● **WORK REQUEST**
Set down, please, exactly the lines below that run from the line with "Numbering is sequential" to the line with "P to T at position 59 appears", both lines included.

§ §

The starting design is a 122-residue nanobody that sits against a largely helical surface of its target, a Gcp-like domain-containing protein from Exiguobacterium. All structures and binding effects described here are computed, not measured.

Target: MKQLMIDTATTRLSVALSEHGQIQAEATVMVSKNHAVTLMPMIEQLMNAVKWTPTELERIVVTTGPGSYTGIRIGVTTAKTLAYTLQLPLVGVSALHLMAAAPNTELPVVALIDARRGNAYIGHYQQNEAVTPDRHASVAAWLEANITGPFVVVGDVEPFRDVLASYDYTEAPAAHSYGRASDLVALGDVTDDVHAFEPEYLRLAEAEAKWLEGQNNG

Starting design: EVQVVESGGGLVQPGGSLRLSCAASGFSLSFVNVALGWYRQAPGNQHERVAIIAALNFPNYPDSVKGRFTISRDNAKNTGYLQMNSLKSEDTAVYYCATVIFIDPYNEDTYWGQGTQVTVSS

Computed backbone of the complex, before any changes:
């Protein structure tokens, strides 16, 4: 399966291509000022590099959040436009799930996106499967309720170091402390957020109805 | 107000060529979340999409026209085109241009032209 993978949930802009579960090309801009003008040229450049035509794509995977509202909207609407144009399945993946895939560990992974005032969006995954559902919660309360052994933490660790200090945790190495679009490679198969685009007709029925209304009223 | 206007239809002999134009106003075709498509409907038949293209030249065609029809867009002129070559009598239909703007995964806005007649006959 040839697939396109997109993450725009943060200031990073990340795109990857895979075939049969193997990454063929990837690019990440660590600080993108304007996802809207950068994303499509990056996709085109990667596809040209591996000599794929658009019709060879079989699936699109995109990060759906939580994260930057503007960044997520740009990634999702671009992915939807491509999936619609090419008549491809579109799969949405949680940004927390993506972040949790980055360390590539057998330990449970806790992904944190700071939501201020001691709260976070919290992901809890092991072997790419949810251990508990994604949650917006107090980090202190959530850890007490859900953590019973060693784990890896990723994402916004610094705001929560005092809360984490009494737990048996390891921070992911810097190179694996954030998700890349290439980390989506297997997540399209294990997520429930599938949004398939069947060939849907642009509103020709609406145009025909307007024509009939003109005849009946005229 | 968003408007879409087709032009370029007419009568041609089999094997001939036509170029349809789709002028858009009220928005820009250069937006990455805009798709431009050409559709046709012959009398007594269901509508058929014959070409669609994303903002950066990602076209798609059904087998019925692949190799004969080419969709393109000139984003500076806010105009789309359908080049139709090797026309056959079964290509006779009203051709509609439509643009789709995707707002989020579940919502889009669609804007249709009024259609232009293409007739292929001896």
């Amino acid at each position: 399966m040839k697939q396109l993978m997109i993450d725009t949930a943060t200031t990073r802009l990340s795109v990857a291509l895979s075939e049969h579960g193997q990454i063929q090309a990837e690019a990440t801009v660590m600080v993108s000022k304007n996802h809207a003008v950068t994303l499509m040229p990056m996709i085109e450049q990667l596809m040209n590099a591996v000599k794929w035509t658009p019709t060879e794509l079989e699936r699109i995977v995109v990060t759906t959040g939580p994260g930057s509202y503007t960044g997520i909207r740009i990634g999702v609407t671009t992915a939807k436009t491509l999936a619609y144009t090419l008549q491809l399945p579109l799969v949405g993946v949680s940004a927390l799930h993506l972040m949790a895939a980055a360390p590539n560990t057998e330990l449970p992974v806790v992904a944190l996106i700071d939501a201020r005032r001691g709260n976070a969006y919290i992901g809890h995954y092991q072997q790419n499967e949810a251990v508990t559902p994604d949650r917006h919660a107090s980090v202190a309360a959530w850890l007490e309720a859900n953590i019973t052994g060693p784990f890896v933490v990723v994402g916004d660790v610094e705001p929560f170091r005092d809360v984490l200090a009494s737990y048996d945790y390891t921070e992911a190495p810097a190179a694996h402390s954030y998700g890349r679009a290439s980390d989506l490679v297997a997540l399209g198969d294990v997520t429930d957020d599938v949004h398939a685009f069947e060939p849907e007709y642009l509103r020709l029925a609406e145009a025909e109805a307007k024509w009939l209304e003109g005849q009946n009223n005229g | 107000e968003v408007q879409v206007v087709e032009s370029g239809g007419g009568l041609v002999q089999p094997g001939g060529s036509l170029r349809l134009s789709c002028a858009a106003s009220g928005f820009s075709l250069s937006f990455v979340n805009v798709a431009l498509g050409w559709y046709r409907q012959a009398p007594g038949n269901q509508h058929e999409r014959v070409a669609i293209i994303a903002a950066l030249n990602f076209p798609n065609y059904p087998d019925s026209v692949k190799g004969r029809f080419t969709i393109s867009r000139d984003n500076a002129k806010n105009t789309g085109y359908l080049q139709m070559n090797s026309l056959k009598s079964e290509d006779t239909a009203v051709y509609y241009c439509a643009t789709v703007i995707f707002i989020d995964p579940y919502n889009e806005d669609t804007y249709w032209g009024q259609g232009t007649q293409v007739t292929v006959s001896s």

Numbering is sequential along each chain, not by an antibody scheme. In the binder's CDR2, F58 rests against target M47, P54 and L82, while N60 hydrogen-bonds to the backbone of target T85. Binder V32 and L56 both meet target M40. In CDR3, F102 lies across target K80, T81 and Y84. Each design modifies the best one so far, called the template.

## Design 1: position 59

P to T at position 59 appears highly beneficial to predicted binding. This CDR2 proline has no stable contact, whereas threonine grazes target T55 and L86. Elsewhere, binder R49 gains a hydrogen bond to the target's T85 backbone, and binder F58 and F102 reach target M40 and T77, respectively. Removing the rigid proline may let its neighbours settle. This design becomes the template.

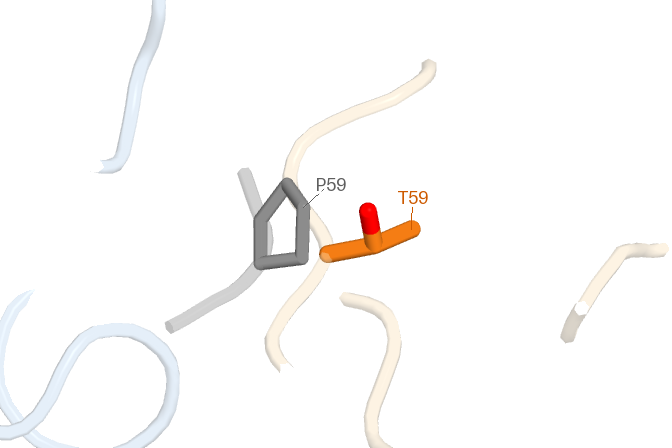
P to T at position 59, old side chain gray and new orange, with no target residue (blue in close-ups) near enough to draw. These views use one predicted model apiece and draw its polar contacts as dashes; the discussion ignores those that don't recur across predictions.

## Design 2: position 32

§ §

● **OUTPUT OF THE EXERCISE**
Numbering is sequential along each chain, not by an antibody scheme. In the binder's CDR2, F58 rests against target M47, P54 and L82, while N60 hydrogen-bonds to the backbone of target T85. Binder V32 and L56 both meet target M40. In CDR3, F102 lies across target K80, T81 and Y84. Each design modifies the best one so far, called the template.

## Design 1: position 59

P to T at position 59 appears highly beneficial to predicted binding. This CDR2 proline has no stable contact, whereas threonine grazes target T55 and L86. Elsewhere, binder R49 gains a hydrogen bond to the target's T85 backbone, and binder F58 and F102 reach target M40 and T77, respectively. Removing the rigid proline may let its neighbours settle. This design becomes the template.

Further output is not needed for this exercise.